Paris Echo/Sebastian Faulks
Sebastian Faulks’ Birdsong made a huge impression on me as a First World War novel. It was well researched, moving, with a powerful story. I have never found his subsequent novels matched this. He is nonetheless an author with a wide and loyal readership up there with Julian Barnes and Ian McEwan.
His latest Paris Exho fuses two lives in Paris. One, Hannah Kohler ,32 and lonely, is an American woman researching into French complicity in the deportation of the Jews during the World War Two occupation.
The other is Tariq, a nineteen year old Algerian, who decides to work in France and is curious to know more about his deceased in France. His research is less historically-based but he finds out more of the oppression and suppression of Algerians in the sixties during their War of Independence through a mysterious man called Victor Hugo he meets on the Paris metro.
Hannah and Tariq’s lives fuse when Tarq comes to live in her apartment.
Hannah’s research reveals a shabby time in France’s history notably the round-up of the Jews into a velodrome where they were kept with no water for 72 hours and then deported in train to concentration camps.
France has never convicted one of their own after the war and many of the Vichy collaborators held senior ministerial office under De Gaulle like Maurice Papon.
He was the Home Secretary who was brutal with Algerians living in Paris some of whom were thrown in the Seine to drown by the riot police in 1961.
Both historical accounts are riveting.
The novel also describes the relationship between Hannah and an Englishman living in Paris Julian Finch, Tariq and his co-workers in a fast food chicken restaurant, Tariq and his family and Algerian girlfriend Leila.

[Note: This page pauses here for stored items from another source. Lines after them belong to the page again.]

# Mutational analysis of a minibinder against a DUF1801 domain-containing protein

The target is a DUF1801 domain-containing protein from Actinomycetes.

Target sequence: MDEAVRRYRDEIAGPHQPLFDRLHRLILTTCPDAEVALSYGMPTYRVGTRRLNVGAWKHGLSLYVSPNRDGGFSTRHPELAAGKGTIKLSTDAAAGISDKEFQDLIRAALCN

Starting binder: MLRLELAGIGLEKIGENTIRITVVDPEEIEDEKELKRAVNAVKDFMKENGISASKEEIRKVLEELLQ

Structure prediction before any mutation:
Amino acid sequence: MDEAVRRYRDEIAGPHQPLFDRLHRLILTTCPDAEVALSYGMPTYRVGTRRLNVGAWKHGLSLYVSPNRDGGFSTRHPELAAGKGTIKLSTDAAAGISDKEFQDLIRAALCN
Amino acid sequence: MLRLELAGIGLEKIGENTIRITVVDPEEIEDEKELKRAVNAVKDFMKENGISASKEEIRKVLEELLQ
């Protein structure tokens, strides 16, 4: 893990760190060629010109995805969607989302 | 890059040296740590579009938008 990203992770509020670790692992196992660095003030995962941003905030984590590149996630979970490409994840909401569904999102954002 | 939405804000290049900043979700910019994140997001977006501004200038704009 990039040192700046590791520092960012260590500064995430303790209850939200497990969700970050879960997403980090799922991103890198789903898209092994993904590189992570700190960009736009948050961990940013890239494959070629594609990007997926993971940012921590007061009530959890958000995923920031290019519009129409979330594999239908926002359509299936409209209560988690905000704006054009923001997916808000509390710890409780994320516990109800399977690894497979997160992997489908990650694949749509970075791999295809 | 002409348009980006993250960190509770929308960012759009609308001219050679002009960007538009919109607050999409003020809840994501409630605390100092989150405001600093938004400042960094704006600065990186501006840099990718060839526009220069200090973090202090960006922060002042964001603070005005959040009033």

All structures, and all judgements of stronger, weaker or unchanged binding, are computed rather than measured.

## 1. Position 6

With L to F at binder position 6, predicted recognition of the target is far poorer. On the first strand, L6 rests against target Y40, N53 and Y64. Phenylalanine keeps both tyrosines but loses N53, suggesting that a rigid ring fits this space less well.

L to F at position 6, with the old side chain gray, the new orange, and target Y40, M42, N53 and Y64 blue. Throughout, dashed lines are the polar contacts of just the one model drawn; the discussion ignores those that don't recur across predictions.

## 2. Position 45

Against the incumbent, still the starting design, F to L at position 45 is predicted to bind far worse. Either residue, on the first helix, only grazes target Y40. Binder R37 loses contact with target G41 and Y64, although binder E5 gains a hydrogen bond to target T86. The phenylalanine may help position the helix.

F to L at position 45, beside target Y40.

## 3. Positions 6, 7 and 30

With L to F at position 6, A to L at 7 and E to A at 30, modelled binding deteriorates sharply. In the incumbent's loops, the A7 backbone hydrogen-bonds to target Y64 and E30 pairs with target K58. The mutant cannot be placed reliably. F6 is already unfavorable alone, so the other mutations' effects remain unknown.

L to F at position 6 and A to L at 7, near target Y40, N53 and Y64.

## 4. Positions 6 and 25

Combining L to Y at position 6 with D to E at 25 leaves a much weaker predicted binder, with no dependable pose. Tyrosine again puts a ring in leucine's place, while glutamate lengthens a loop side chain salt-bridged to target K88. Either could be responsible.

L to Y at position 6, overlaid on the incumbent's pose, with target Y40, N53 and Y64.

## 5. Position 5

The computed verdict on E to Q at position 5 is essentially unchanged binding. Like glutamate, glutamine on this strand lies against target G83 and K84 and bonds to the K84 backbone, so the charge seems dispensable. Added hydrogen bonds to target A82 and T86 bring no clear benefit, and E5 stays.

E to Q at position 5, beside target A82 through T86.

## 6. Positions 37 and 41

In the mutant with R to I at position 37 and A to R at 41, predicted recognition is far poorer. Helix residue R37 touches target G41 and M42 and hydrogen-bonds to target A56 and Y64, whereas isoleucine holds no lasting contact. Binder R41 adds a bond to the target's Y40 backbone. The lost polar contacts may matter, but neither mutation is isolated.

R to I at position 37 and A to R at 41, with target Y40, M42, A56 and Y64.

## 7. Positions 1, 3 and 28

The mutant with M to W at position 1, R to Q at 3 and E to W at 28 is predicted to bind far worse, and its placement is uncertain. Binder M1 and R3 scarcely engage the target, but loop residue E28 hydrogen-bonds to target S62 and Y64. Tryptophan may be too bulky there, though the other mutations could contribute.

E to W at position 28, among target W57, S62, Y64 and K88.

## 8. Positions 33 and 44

There are also other fantasy relationship of a magic realist nature. The end result is a novel which whilst engaging is overwhelming as it is tries rather too hard to do too much.

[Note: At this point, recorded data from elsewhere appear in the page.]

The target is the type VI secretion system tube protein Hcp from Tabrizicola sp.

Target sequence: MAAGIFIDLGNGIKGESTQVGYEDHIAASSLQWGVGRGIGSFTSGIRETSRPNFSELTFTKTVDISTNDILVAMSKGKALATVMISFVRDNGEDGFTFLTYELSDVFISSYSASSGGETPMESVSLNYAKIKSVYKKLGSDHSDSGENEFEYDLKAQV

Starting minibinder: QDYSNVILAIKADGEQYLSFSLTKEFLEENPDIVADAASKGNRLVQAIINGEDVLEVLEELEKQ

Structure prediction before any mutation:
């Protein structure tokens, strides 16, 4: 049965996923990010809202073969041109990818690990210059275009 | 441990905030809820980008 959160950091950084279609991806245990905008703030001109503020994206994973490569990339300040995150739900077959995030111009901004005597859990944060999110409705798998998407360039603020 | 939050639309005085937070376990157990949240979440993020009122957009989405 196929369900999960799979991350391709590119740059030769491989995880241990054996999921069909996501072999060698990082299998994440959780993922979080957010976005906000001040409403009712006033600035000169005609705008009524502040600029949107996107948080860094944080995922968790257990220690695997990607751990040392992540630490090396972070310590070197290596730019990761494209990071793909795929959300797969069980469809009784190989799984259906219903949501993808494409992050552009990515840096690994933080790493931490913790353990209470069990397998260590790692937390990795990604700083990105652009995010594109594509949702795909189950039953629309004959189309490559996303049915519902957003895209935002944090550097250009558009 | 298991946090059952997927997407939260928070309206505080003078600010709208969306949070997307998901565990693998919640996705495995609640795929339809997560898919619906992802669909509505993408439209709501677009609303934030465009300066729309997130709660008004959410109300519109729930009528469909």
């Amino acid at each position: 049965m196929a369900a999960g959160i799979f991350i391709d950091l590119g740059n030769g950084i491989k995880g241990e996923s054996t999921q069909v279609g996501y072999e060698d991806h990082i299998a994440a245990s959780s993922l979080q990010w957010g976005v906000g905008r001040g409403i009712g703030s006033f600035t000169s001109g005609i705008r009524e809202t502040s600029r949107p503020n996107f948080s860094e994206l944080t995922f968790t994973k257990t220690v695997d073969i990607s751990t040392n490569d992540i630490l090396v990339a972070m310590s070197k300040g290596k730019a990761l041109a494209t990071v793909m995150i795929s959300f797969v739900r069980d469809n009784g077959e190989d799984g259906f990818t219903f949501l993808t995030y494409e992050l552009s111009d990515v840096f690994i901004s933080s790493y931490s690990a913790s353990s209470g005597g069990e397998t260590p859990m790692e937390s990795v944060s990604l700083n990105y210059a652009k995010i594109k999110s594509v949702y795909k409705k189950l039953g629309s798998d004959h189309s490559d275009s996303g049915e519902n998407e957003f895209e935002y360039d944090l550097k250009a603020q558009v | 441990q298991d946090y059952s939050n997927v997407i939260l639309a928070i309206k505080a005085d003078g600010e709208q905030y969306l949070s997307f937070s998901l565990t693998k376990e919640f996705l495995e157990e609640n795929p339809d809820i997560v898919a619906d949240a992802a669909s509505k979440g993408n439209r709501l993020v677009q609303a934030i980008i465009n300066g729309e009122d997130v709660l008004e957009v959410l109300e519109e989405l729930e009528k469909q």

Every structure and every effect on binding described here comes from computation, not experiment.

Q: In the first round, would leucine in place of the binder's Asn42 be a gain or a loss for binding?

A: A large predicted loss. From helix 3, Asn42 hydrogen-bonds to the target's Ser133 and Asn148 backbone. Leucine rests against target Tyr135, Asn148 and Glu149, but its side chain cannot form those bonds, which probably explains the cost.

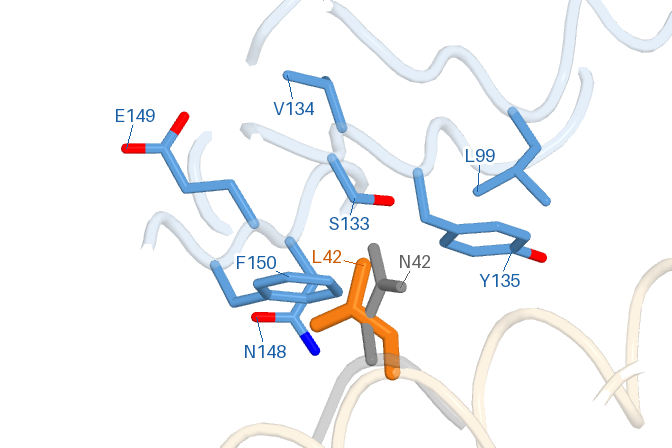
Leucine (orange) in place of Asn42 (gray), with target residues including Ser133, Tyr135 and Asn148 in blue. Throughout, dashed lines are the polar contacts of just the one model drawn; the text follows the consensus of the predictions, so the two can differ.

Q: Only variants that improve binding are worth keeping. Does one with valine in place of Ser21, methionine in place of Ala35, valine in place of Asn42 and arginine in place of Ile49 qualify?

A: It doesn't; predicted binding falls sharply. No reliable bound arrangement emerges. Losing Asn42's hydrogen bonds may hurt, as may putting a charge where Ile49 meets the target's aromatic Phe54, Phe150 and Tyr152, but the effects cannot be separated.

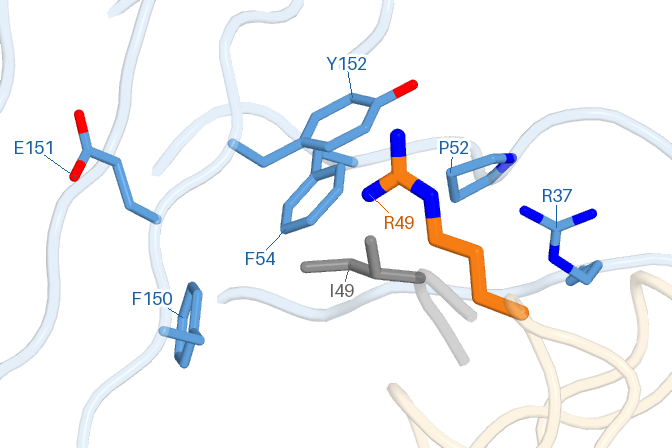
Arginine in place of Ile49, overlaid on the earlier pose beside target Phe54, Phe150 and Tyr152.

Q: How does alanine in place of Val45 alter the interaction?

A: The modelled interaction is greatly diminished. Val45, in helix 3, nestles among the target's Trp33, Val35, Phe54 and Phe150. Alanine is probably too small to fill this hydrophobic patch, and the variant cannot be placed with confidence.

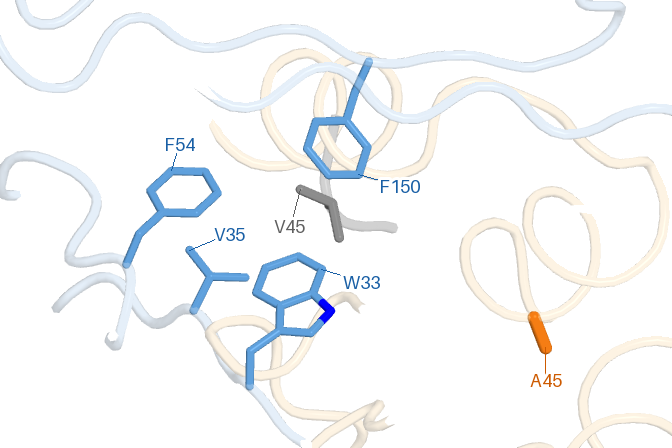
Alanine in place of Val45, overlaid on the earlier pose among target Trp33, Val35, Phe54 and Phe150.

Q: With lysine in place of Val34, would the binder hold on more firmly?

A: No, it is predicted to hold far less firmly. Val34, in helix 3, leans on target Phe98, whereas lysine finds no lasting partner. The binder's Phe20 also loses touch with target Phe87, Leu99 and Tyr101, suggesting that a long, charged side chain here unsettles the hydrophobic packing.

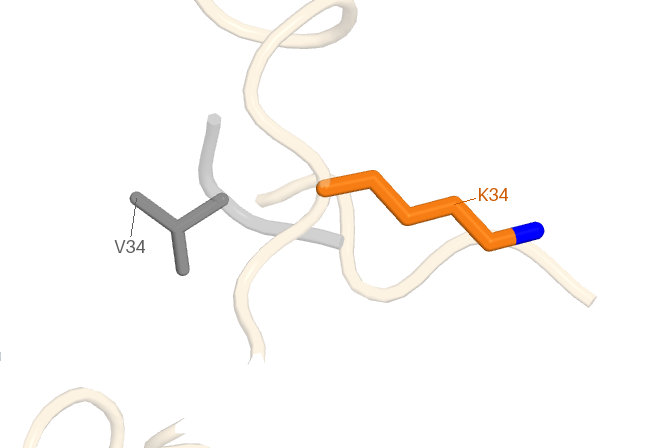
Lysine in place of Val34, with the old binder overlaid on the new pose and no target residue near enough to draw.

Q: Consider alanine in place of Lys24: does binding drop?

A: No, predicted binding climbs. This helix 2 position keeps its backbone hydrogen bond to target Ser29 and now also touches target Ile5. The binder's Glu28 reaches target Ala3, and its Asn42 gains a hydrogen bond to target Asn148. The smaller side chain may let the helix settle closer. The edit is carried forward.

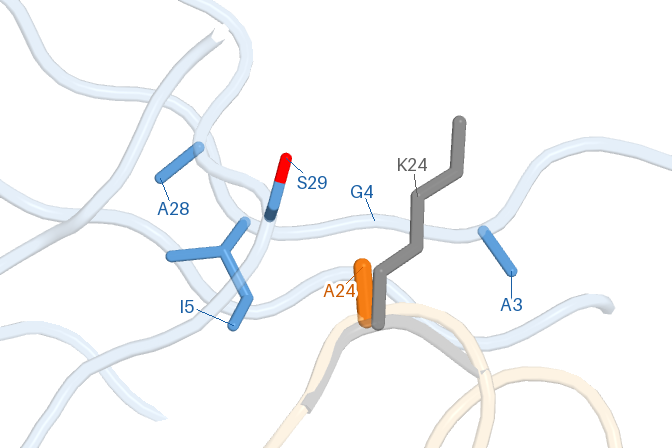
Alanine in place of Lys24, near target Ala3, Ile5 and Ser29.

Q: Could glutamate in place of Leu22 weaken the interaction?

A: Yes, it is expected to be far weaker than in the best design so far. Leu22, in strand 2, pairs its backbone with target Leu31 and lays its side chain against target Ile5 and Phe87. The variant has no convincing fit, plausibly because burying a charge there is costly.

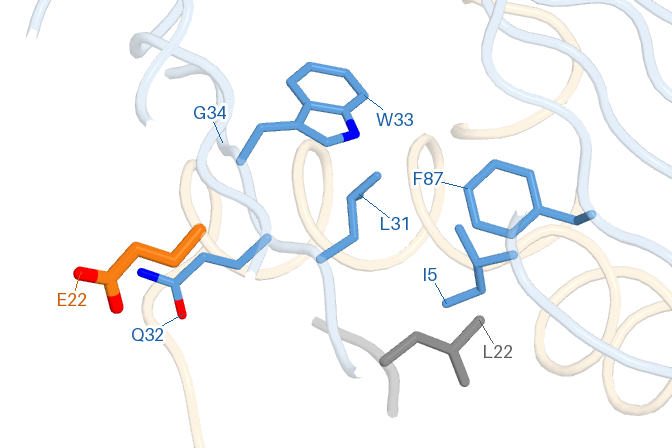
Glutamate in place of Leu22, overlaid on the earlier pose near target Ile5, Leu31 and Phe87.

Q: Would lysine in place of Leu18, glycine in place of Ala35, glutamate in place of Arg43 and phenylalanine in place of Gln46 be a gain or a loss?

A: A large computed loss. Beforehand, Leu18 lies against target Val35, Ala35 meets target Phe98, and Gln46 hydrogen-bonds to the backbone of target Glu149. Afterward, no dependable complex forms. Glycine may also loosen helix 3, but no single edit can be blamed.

The switching of the narration from Hannah to Tariq and the neo-realist relationships with characters who may not exist somewhat confuse a reader who also has to absorb the historical detail.
Sebastian Faulks provides a service in exposing the complicity of the French Vichy government but this is no revelation.

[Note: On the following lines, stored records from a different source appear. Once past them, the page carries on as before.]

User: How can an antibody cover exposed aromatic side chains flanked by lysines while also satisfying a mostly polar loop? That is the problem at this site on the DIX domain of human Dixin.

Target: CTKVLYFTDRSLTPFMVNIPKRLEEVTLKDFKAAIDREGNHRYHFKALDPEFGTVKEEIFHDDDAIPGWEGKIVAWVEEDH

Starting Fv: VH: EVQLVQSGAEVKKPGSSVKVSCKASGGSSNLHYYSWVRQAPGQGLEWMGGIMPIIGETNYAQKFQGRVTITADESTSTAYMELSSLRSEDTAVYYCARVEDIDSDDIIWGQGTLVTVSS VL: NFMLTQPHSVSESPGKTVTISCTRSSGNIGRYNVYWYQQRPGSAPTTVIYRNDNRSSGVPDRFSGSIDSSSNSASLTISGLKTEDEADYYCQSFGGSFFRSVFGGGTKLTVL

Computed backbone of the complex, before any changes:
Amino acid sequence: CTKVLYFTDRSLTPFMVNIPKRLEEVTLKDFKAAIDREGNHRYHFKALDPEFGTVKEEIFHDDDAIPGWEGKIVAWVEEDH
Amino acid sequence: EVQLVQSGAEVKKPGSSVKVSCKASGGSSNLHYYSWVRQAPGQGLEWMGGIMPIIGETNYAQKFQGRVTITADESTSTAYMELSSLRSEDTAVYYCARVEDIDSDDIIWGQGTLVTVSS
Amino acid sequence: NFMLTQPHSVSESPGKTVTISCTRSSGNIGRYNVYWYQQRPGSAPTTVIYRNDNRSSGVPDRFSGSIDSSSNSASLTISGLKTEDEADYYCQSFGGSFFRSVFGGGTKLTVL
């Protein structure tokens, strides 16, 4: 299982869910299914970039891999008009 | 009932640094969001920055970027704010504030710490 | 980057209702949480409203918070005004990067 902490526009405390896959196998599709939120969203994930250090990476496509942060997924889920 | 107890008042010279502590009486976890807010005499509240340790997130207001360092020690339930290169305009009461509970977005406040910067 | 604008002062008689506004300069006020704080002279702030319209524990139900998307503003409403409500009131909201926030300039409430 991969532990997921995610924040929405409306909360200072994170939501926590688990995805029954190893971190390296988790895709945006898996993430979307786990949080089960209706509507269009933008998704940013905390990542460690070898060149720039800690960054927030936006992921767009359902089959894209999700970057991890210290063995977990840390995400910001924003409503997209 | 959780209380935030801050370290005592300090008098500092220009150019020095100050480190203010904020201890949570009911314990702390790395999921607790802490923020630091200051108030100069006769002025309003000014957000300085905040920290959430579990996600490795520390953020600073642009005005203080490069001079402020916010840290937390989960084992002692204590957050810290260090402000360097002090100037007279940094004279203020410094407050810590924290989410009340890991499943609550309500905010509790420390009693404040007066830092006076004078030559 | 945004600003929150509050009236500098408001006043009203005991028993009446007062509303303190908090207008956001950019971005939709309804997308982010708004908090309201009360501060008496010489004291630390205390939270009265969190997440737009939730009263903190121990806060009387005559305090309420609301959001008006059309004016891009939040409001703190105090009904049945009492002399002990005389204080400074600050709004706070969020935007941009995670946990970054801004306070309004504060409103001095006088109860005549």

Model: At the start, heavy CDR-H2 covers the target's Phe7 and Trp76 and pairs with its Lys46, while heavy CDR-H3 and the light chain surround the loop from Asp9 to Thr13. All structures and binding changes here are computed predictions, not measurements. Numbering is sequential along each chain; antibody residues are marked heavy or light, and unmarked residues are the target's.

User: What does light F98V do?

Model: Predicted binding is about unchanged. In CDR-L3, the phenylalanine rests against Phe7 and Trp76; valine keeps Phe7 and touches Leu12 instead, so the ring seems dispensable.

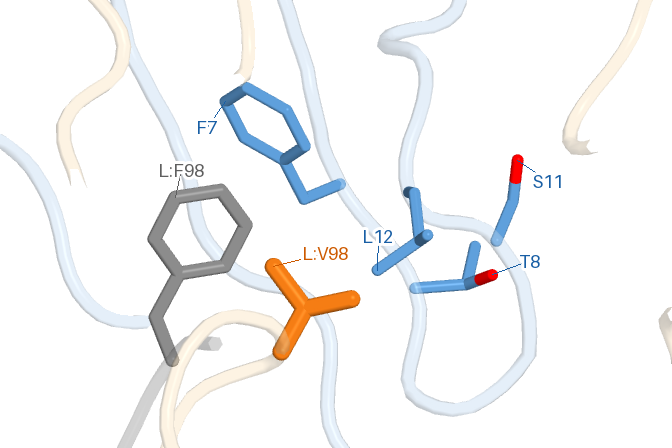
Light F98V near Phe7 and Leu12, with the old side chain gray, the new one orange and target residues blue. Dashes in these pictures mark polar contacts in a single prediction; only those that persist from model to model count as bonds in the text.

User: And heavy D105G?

I recall being in France in the 1980s seeing an old school friend who worked for Reuters. He directed me to a article in La Nouvelle Observateur which revealed the Velodrome round-up in some detail, naming Rene Bousquet, a police officer in Vichy, as its perpetrator who then served under Mitterrand and was assassinated before he was brought to trial.
It may be news to the British or American reader but not the French one.
The description of Paris especially the metro come more to life than some of the characters. Tariq is fascinated by this transport system. The ending is a bit flat with both central. characters finding permanent companionship but not with one another. This low-key conclusion might be intentional.